The Curious Case of Switching Off Rooftop Solar And Pleading For Power Consumption In South Australia

Highlights :

  • The challenge of ‘too much’ renewables share in South Australia offers interesting tips for other markets from a GW sized power market.
The Curious Case of Switching Off Rooftop Solar And Pleading For Power Consumption In South Australia 5 Solar Energy Myths That Need To Be Buried For Good

In the past week, South Australia has seen the apparently curious situation of the national grid operator switching off itself, or asking owners to switch off rooftop solar systems in the state, even while requesting them to increase demand by switching on more appliances and other power hungry equipments. This apparent dichotomy  is easily explained, and also a pointer to the challenges many grids could face as the share of renewable power goes up.

The challenge

For AEMO( Australian Energy Market Operator), the challenge in South Australia was caused by the high share of rooftop solar in the grod in that state. When a storm knocked out grid connectivity with the rest of the national grid, it faced a unique challenge of ‘ minimum opeational demand’ as it calls it, falling to unacceptably low levels, leaving it with few tools to manage grid stability if a second storm or similar event was to strike. In an explainer  shared by it, it says ” When rooftop solar generation is high, the need for grid-scale supply naturally becomes extremely low, which displaces grid generators. At present, these generators provide a range of essential system services, including frequency control, system strength, voltage management, inertia, and so on. In periods of very low operational demand, these services need to be sourced from elsewhere or, if that isn’t possible, AEMO must intervene to keep the grid in a secure operating state”.

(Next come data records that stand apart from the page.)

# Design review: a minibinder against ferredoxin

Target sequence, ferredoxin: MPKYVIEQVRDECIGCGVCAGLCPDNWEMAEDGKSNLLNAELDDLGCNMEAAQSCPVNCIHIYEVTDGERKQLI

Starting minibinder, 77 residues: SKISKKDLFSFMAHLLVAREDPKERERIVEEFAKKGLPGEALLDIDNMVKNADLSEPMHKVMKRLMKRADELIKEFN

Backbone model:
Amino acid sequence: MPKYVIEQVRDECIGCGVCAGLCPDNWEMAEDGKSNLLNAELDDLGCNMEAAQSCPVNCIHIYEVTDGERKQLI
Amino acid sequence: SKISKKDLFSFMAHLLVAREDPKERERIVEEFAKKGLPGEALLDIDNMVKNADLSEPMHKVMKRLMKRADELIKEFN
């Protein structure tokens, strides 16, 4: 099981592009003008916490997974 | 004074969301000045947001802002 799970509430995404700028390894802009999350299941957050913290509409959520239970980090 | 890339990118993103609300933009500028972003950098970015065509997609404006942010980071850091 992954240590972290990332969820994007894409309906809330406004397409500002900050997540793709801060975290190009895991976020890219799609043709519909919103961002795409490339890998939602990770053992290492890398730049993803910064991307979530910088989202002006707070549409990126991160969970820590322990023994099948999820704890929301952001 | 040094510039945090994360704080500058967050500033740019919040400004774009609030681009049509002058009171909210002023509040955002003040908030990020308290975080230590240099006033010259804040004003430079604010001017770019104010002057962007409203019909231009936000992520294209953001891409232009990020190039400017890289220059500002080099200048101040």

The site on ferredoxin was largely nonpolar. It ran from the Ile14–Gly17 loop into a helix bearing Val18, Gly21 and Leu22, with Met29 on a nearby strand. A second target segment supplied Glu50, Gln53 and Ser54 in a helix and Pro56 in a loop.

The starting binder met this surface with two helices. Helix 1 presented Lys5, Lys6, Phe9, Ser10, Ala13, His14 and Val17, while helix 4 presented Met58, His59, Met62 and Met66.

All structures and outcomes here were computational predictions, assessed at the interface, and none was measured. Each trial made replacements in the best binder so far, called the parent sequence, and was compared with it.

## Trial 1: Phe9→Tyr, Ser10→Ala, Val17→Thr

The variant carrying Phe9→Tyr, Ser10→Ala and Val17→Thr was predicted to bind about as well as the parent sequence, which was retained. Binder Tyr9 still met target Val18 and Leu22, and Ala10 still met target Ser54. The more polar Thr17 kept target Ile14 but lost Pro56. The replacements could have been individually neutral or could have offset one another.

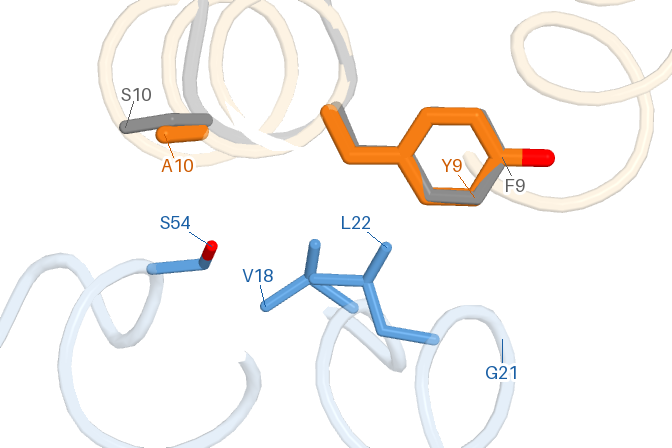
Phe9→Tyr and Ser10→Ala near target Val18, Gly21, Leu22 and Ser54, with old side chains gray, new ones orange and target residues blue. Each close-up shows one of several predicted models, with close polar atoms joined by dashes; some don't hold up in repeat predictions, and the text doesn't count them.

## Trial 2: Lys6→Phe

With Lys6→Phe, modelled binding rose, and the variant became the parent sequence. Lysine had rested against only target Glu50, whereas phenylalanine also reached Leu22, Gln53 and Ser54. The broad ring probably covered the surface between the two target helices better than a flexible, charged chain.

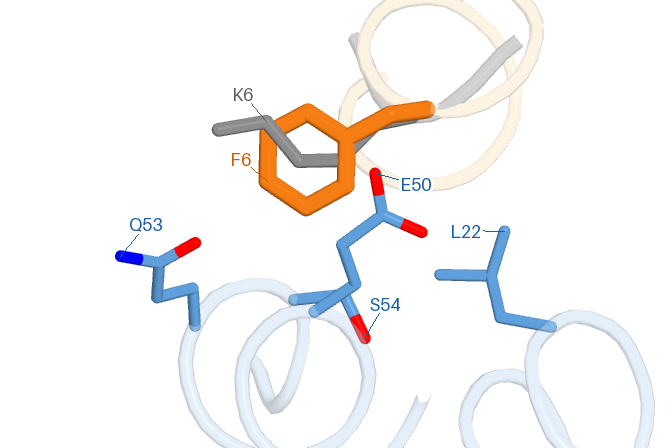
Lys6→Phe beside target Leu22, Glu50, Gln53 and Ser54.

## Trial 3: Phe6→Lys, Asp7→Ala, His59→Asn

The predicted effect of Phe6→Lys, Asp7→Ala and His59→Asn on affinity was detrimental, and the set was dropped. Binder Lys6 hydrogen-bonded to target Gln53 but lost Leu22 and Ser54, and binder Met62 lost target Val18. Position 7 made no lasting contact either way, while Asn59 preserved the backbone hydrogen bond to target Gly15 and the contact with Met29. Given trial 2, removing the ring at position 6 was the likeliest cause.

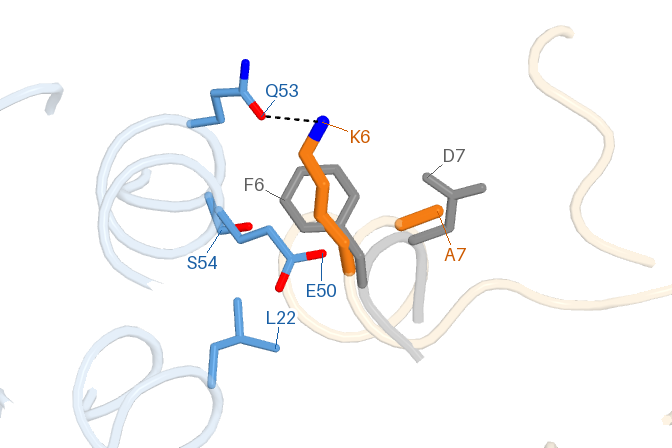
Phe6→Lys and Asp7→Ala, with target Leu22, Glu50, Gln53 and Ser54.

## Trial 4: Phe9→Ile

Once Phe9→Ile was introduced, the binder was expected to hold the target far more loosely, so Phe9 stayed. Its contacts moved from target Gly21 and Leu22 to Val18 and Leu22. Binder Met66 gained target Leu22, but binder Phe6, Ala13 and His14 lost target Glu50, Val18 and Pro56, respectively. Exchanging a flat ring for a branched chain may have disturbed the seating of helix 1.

That has led to AEMO pushing for better inverter standards whereby it can ‘control’ those inverters remotely, allowing it to switch off inverters if required in these situations. Besides this of course, the grid is being upgraded with more transmission lines between states that will allow surplus power to be exported to the other states by states producing too much renewable power, as in this case. Of course, if the same situation was happening in peak summer, then AEMO would have found it easier to manage the situation, as peak load, and demand would have been higher, allowing solar rooftop generation to be absorbed locally by energy guzzlers like ACs etc.

AEMO’s predicament underlines how higher renewable share in grids will shift worries from managing peak demand, to managing periods of minimum demand, when renewables would have a disproportionate impact possibly. In countries like India, we have states like Karnataka living that risk, with a very high share of renewables at over 50%, but ensuring grid stability thanks to the connectivity with the national grid.

Solutions to this issue in the future will include more large storage facilities that can absorb the higher generation, besides flexible energy consumption setups like Hydrogen electrolysers, that can switch on and off much more faster.